It’s essential to consider your monthly income and expenses. If you can save some money every month, consider investing it to secure your financial future. Investing in mutual funds through a systematic investment plan (SIP) can help you build wealth over time.
When investing in mutual funds, the frequency of your investments can vary depending on your salary. Whether monthly, once every three months, six months, or once a year, the key is to prioritize investing your surplus money.
This approach can be more beneficial than spending it on other expenses. By calculating the SIP amount, you can estimate how long it will take to reach your financial goals.

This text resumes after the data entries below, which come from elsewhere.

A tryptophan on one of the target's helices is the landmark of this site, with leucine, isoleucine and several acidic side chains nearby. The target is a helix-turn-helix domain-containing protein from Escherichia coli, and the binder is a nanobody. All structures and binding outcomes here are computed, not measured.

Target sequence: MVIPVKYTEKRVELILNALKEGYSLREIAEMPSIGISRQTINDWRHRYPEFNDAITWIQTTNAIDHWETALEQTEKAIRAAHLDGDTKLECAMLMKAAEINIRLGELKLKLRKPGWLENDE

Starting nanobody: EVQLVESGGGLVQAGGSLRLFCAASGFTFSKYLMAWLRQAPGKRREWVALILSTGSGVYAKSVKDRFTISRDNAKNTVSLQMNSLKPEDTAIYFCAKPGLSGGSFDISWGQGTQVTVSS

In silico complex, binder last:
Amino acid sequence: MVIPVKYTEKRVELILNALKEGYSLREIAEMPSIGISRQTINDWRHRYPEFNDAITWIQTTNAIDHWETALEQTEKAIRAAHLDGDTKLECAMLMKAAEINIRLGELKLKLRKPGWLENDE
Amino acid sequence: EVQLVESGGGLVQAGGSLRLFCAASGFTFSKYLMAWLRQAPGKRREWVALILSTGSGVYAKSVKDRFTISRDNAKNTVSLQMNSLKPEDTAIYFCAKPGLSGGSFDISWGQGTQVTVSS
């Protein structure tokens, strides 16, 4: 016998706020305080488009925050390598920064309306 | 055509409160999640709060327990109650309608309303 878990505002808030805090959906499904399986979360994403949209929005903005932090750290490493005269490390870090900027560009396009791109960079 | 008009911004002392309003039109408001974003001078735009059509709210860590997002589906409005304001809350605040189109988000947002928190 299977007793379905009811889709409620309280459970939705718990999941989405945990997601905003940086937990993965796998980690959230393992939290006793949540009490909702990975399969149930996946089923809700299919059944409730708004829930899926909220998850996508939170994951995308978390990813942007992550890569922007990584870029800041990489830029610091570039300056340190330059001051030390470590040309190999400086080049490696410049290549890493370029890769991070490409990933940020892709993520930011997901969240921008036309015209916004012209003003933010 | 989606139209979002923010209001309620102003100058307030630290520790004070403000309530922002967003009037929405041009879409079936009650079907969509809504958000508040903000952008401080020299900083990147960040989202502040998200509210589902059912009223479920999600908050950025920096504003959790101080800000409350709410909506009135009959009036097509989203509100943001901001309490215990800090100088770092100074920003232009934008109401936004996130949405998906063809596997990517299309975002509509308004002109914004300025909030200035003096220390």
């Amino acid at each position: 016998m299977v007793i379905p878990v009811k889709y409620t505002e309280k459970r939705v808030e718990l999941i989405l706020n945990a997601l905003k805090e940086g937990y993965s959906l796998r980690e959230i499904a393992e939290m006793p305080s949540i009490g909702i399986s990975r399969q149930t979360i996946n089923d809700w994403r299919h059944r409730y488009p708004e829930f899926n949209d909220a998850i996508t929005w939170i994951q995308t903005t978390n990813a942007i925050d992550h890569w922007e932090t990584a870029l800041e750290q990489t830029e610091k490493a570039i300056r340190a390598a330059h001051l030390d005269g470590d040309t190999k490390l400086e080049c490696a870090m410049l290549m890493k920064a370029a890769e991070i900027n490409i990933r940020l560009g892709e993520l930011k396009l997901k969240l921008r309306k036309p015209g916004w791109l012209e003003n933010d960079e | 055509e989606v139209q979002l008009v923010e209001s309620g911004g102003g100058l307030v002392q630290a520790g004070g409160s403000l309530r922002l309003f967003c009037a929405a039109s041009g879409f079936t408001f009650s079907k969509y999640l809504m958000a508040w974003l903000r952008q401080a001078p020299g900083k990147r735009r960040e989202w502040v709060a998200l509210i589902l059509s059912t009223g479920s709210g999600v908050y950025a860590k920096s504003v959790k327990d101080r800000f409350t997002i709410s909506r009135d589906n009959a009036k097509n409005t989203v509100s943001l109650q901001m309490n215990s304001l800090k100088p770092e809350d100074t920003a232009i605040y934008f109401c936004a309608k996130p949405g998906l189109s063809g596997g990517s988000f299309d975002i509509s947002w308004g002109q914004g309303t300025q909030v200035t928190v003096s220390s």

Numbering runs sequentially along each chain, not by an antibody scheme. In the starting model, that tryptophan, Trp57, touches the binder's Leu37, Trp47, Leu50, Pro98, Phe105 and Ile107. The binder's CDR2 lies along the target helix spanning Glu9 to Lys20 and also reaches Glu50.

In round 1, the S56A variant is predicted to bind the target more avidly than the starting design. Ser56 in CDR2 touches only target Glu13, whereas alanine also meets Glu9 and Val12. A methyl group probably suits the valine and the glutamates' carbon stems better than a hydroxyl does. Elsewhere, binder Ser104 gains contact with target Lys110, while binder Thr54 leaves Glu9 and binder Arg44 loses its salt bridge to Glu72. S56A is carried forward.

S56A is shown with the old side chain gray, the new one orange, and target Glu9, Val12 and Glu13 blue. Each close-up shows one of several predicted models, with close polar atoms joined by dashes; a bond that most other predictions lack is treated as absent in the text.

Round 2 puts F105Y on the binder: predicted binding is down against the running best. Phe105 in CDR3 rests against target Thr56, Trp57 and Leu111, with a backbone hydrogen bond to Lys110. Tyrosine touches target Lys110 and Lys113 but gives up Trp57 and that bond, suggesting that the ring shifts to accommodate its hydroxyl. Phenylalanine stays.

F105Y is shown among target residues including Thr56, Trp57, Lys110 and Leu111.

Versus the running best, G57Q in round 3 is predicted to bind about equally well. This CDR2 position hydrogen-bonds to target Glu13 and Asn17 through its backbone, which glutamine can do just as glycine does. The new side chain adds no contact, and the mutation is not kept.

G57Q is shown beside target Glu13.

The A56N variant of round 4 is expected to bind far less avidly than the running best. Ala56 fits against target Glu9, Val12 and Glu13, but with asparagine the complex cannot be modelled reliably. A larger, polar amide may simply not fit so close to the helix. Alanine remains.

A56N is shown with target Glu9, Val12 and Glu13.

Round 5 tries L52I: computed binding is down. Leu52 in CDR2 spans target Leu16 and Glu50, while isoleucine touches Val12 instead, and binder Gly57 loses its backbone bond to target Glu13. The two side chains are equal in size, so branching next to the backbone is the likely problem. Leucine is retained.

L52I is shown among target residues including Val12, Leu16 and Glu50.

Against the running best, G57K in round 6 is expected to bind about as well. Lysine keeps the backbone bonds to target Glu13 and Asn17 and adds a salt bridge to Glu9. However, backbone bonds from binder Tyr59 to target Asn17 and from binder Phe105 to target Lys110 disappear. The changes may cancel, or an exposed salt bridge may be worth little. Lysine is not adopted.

For example, let’s say you want to accumulate a crore fund. In this case, Equity Mutual Fund SIP is a good choice. Selecting a fund with a good track record and seeking expert advice is essential.
Once you determine how much you can invest per month and the expected returns, even a tiny amount can be invested through SIP.

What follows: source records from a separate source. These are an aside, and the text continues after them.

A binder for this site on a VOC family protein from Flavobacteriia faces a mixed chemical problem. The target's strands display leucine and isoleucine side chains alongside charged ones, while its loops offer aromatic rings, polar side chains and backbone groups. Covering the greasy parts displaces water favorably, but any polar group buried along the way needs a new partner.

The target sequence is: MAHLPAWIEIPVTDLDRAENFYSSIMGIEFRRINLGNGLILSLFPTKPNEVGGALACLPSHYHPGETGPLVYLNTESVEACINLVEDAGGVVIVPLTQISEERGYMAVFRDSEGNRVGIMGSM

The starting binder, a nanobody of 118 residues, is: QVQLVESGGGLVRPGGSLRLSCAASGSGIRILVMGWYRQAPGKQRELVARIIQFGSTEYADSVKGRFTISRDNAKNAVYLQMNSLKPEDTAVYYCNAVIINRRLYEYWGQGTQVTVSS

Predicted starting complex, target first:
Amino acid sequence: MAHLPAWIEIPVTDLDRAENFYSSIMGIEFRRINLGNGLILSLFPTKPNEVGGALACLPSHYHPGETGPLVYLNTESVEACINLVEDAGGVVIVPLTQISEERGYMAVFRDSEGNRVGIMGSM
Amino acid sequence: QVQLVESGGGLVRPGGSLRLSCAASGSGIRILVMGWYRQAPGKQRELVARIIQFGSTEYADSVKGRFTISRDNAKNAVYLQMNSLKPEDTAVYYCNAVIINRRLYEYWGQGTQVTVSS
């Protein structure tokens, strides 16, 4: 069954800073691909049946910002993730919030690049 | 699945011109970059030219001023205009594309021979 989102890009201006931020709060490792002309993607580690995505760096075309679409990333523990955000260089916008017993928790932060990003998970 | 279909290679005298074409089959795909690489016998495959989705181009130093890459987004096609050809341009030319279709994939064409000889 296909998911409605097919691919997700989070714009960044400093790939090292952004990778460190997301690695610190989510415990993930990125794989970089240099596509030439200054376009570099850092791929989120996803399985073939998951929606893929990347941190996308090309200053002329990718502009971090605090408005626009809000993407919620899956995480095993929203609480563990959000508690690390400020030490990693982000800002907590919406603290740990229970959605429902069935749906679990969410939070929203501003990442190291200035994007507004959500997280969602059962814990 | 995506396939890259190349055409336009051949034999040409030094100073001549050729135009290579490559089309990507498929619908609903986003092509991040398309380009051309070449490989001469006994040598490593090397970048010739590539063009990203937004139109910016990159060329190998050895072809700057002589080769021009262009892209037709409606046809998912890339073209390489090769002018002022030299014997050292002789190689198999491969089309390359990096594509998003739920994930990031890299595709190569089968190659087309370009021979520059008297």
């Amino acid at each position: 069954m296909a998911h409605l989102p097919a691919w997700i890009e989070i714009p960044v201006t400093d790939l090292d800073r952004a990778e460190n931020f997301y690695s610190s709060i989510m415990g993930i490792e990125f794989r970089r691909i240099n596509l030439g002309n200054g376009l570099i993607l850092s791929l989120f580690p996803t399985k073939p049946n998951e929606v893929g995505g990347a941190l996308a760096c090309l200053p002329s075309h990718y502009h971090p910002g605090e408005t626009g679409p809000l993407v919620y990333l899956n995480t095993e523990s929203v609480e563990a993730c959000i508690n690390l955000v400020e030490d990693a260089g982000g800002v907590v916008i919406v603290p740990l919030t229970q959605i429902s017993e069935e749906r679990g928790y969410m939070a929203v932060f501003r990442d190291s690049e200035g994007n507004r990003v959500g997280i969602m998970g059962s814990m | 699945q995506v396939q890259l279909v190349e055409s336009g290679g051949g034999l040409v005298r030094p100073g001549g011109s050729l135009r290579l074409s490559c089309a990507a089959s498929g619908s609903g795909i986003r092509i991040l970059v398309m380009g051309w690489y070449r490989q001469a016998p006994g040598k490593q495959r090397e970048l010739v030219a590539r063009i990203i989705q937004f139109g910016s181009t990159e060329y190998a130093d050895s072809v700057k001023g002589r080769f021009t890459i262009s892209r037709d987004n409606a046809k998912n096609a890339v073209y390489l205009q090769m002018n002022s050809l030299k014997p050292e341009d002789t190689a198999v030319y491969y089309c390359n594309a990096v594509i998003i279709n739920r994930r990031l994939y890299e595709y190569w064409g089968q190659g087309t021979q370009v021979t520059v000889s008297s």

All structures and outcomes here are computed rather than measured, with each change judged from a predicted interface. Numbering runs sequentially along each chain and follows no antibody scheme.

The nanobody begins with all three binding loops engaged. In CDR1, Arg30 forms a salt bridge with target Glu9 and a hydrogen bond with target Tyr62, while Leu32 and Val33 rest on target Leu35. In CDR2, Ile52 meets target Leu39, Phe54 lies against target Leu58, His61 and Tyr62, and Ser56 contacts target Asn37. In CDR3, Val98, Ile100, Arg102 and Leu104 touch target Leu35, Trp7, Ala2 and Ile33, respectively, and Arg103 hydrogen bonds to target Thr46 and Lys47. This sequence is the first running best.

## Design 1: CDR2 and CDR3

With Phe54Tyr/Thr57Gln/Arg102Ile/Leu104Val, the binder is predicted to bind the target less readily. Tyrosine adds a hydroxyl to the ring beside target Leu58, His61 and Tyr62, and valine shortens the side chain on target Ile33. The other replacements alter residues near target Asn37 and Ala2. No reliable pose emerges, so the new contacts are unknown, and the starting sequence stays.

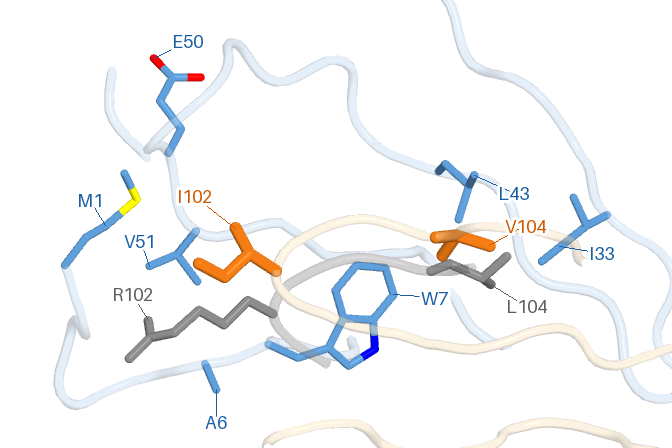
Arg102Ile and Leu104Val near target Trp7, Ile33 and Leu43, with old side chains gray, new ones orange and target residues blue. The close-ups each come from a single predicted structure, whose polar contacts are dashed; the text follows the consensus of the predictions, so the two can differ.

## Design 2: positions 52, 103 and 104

For instance, if your salary is Rs. 25,000, and you can save Rs. 4,000 per month, with an annual return of 12%, you can accumulate a crore fund in 28 years or 339 months.
If 40% of your salary is invested at Rs. 10,000 per month, accumulating a crore will take 20 years. As the investment increases, the period decreases.

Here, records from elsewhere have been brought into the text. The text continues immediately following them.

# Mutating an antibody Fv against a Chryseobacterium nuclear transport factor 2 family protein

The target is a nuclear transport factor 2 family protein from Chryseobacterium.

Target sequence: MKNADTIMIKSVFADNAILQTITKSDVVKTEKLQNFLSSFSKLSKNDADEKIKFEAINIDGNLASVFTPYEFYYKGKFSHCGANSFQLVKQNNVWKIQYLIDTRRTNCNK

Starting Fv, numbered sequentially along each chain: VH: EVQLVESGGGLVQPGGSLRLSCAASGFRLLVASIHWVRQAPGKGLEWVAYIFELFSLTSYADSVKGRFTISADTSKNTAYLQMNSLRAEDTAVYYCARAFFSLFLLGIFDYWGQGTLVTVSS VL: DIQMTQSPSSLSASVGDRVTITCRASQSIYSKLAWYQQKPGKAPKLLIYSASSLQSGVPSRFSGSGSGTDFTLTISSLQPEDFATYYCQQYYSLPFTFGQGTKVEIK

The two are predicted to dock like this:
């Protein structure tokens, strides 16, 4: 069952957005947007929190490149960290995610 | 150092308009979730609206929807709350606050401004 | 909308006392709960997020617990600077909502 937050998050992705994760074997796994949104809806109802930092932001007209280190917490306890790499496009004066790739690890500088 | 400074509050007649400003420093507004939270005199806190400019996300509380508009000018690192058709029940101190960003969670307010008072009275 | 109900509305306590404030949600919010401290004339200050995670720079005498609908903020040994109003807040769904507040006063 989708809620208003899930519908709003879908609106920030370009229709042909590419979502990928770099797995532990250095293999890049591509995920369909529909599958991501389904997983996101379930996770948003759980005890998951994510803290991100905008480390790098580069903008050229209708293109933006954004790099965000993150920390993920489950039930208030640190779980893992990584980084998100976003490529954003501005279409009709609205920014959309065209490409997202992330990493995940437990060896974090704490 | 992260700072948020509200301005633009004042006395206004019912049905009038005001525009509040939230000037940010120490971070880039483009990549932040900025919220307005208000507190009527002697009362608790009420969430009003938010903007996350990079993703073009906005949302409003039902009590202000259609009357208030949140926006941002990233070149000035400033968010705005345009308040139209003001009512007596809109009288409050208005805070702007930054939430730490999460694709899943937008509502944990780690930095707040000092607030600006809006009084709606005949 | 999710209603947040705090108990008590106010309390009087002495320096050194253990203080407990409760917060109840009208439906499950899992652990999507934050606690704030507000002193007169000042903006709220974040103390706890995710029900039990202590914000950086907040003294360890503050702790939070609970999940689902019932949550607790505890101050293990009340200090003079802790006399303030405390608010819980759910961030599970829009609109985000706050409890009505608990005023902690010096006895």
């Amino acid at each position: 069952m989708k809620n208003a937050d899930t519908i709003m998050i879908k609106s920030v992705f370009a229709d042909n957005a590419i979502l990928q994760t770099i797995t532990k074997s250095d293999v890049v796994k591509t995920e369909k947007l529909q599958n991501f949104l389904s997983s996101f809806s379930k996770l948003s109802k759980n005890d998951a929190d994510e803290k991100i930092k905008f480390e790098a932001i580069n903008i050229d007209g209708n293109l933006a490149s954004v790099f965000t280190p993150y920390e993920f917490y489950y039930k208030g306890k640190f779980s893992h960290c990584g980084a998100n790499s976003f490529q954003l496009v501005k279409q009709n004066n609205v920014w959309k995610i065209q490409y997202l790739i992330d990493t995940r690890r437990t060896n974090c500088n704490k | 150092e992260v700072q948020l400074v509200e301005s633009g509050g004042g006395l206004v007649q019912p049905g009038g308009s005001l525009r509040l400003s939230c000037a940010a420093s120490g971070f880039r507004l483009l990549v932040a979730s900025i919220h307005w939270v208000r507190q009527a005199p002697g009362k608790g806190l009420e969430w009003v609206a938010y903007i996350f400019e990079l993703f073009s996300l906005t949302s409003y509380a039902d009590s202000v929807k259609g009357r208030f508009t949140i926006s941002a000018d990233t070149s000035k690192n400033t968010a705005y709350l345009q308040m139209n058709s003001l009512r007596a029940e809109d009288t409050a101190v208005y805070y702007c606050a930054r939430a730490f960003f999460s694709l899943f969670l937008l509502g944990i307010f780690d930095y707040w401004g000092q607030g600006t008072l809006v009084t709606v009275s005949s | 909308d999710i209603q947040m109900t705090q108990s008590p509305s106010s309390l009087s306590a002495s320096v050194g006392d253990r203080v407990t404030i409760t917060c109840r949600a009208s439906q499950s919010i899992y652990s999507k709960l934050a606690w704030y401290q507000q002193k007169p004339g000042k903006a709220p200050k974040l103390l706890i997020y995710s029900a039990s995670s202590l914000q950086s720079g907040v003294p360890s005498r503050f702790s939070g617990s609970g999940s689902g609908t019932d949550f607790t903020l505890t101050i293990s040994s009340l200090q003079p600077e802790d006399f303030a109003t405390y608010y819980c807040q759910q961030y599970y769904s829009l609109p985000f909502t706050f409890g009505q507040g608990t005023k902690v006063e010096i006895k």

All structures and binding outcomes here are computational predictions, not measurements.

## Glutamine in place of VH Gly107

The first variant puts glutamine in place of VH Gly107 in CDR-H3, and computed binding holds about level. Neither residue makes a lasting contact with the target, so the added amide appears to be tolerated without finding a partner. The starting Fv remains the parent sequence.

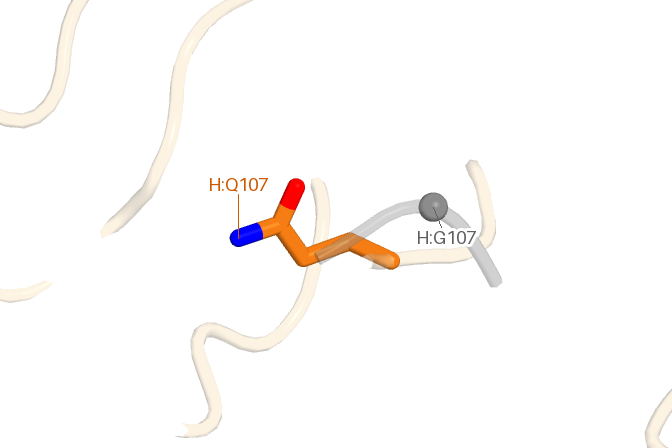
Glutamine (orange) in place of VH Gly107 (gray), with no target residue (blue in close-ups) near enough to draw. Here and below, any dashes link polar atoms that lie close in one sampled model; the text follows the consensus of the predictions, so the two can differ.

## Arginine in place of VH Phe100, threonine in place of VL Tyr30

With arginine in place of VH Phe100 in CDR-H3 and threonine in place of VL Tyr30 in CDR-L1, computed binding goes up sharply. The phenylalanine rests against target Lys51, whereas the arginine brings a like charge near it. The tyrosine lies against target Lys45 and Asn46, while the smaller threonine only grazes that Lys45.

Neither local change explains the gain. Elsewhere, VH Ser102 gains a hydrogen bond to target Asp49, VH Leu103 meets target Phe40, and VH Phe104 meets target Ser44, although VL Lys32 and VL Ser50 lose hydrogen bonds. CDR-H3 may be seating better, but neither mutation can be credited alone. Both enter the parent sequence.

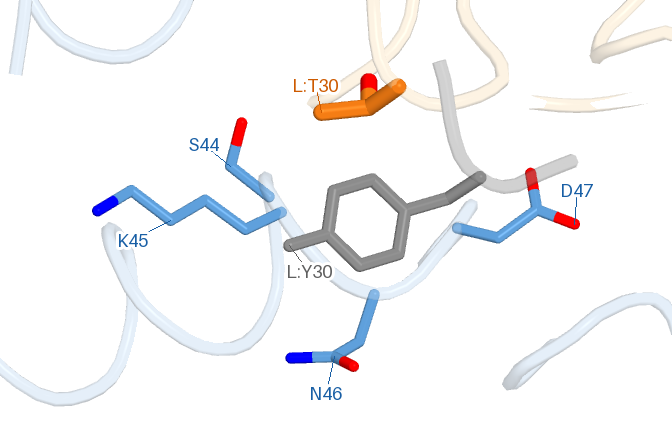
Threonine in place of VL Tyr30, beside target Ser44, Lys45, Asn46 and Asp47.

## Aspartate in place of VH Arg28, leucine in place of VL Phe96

Additionally, gradually increasing the SIP amount, known as a step-up SIP, can have significant benefits. For instance, if you start with an initial SIP of Rs. 4,000 per month and increase it by 5% annually, you can accumulate a crore fund in 301 months. Increasing the SIP amount by 10% yearly will shorten the timeframe to 264 months.
Therefore, it’s essential to carefully consider how much you can save and invest per month to achieve your financial goals.